> WHAT IS REQUIRED
Give again, word for word, each line below starting at the one that contains "Starting binder, 63" and ending at the one that contains "The predicted pose".
(DATA FOR ANALYSIS begins)
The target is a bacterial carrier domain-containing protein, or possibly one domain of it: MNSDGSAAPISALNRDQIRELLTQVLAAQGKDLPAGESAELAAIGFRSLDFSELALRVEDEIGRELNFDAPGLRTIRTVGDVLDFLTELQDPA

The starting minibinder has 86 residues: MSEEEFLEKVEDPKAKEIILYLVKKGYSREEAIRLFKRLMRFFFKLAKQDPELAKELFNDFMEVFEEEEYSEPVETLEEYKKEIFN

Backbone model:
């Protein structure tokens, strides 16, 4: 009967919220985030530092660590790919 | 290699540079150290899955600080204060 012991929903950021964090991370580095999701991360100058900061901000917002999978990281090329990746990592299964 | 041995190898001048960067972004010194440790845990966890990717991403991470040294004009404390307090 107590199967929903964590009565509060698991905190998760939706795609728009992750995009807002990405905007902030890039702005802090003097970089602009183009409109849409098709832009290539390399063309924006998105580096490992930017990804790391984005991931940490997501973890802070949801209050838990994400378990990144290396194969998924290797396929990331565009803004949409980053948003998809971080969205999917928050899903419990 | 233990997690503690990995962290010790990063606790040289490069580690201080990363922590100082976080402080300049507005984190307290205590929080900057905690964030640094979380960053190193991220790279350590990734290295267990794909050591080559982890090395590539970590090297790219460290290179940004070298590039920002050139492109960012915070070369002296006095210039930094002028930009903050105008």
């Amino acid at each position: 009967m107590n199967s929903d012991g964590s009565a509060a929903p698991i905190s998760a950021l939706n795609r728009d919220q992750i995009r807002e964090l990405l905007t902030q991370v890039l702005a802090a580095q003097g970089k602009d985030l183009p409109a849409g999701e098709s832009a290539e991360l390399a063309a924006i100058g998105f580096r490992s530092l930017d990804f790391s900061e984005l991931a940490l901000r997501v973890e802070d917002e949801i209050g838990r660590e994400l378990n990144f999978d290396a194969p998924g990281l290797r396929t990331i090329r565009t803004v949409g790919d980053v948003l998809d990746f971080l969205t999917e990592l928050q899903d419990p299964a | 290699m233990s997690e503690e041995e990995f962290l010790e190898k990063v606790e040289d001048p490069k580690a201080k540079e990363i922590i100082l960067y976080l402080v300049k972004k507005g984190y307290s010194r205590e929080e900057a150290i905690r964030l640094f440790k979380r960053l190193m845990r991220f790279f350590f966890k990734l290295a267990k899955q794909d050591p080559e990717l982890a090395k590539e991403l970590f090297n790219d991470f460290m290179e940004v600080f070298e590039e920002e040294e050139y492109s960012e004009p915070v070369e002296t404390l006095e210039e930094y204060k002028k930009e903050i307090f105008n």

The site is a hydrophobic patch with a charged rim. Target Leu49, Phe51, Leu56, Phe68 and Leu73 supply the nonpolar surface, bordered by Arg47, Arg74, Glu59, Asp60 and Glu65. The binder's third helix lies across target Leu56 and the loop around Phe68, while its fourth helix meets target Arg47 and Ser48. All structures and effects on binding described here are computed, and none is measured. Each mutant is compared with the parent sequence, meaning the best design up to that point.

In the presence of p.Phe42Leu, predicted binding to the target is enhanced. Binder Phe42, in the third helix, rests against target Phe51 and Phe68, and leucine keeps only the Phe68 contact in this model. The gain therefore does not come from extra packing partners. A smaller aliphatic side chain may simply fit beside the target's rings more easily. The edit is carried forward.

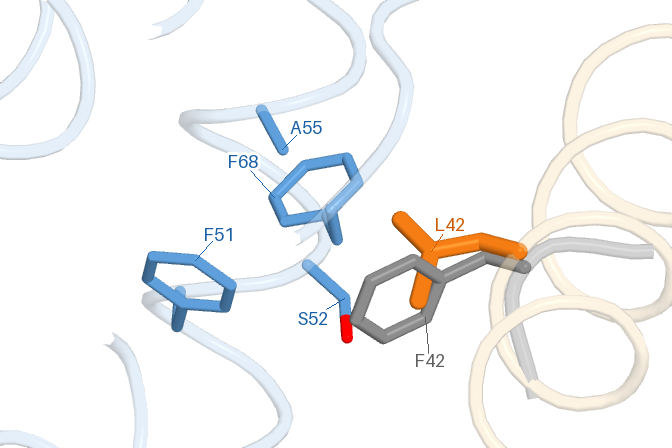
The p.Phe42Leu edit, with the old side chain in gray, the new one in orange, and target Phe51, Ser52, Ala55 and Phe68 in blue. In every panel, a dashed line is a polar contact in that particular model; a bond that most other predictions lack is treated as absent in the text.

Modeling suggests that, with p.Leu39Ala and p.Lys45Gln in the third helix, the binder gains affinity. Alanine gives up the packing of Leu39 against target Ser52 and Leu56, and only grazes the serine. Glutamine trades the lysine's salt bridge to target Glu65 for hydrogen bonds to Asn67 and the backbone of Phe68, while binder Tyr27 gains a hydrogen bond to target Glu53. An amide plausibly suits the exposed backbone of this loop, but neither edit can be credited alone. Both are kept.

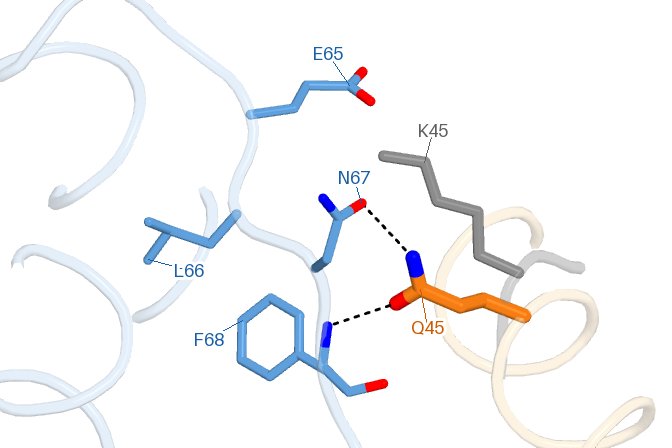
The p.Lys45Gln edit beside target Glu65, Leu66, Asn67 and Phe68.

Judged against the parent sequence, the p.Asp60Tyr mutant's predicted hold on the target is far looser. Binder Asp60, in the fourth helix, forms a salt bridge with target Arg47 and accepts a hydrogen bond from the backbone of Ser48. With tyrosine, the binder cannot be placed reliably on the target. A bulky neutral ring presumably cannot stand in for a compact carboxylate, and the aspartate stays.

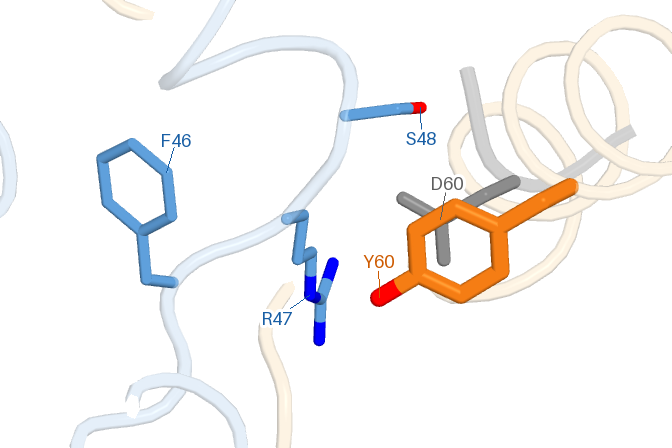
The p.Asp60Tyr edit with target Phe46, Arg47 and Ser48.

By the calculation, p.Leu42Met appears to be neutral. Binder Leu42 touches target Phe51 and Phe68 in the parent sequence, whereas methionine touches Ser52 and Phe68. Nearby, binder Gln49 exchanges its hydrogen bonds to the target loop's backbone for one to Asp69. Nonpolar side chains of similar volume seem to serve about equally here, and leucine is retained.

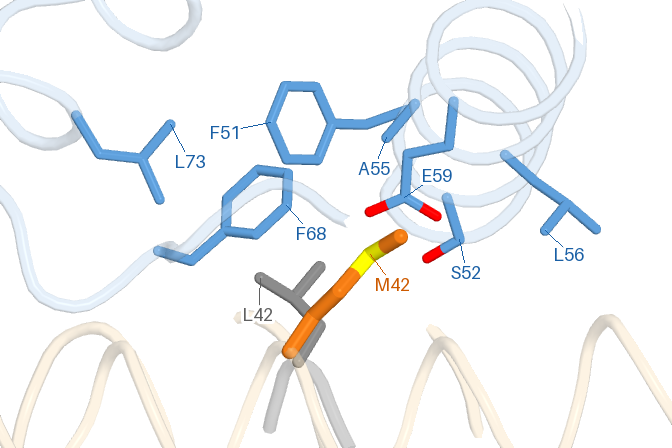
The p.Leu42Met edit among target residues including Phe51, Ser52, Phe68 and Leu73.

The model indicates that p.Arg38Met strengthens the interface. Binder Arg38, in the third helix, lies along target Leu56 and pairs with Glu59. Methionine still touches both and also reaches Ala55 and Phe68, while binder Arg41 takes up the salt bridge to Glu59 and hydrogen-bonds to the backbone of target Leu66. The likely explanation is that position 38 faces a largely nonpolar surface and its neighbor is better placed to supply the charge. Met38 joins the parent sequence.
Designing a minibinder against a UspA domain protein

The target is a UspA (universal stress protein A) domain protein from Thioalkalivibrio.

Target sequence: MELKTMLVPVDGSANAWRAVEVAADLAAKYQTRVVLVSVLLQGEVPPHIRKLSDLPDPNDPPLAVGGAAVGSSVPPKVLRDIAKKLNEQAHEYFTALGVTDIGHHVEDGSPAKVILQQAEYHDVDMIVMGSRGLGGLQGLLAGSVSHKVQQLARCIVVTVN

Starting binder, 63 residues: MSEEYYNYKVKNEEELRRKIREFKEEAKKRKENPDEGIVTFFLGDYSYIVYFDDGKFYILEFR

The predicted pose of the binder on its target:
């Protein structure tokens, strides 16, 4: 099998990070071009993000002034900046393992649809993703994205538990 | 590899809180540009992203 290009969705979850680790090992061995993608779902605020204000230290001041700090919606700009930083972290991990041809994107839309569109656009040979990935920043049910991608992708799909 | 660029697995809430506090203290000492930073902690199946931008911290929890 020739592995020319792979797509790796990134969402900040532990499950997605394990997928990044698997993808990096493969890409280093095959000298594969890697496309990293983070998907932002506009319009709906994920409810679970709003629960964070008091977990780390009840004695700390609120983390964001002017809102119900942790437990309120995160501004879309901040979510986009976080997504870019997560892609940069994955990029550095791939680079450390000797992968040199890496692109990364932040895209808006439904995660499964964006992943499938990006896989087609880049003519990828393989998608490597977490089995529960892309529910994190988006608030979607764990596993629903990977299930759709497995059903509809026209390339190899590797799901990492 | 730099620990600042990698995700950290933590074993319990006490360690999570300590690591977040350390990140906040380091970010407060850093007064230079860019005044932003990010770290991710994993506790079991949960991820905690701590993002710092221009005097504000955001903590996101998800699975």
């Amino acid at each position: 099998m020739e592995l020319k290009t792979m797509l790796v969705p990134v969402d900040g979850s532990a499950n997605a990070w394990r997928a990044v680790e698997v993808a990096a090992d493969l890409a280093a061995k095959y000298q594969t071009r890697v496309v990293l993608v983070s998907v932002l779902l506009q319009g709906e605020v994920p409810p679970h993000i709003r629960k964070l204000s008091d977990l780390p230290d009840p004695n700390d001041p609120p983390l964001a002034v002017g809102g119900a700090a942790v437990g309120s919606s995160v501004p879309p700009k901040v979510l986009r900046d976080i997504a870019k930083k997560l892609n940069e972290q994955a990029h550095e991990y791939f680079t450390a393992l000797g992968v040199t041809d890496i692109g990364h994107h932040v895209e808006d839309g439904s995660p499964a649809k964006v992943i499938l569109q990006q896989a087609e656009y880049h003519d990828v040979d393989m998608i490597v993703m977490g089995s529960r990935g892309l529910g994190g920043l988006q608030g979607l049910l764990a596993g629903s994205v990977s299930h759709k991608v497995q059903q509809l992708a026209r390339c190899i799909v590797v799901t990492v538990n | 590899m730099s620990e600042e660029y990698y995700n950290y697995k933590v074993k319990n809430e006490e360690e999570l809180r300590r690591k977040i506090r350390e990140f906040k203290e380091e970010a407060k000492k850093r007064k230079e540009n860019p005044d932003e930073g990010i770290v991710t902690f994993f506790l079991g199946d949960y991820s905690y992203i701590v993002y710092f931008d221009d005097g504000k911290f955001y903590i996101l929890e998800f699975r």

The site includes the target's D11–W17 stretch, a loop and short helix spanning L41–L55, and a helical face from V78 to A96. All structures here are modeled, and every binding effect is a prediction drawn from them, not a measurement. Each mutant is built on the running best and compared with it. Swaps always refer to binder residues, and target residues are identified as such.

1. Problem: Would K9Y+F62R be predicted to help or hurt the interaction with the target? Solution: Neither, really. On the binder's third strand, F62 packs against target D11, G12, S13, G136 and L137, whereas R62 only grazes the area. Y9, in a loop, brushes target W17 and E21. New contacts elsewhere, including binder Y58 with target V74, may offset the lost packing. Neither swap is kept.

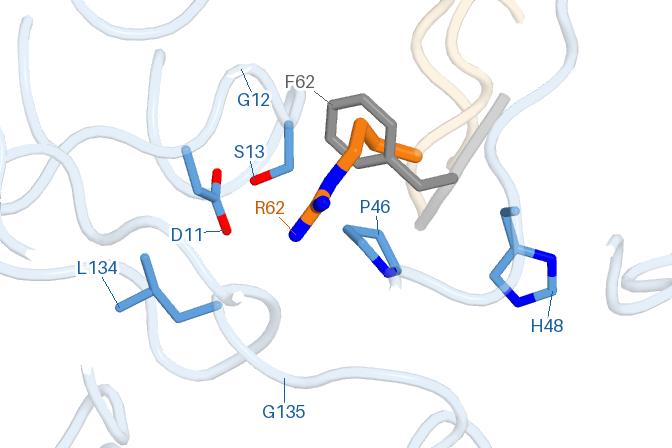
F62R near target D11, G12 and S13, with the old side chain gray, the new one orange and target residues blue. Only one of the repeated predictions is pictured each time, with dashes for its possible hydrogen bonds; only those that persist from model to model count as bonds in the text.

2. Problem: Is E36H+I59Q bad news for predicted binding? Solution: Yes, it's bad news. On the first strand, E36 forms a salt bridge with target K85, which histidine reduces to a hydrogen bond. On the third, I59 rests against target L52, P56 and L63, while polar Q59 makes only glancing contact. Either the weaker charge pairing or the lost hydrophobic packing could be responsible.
(DATA FOR ANALYSIS ends)
> ANSWER TO THIS EXERCISE
Starting binder, 63 residues: MSEEYYNYKVKNEEELRRKIREFKEEAKKRKENPDEGIVTFFLGDYSYIVYFDDGKFYILEFR

The predicted pose of the binder on its target:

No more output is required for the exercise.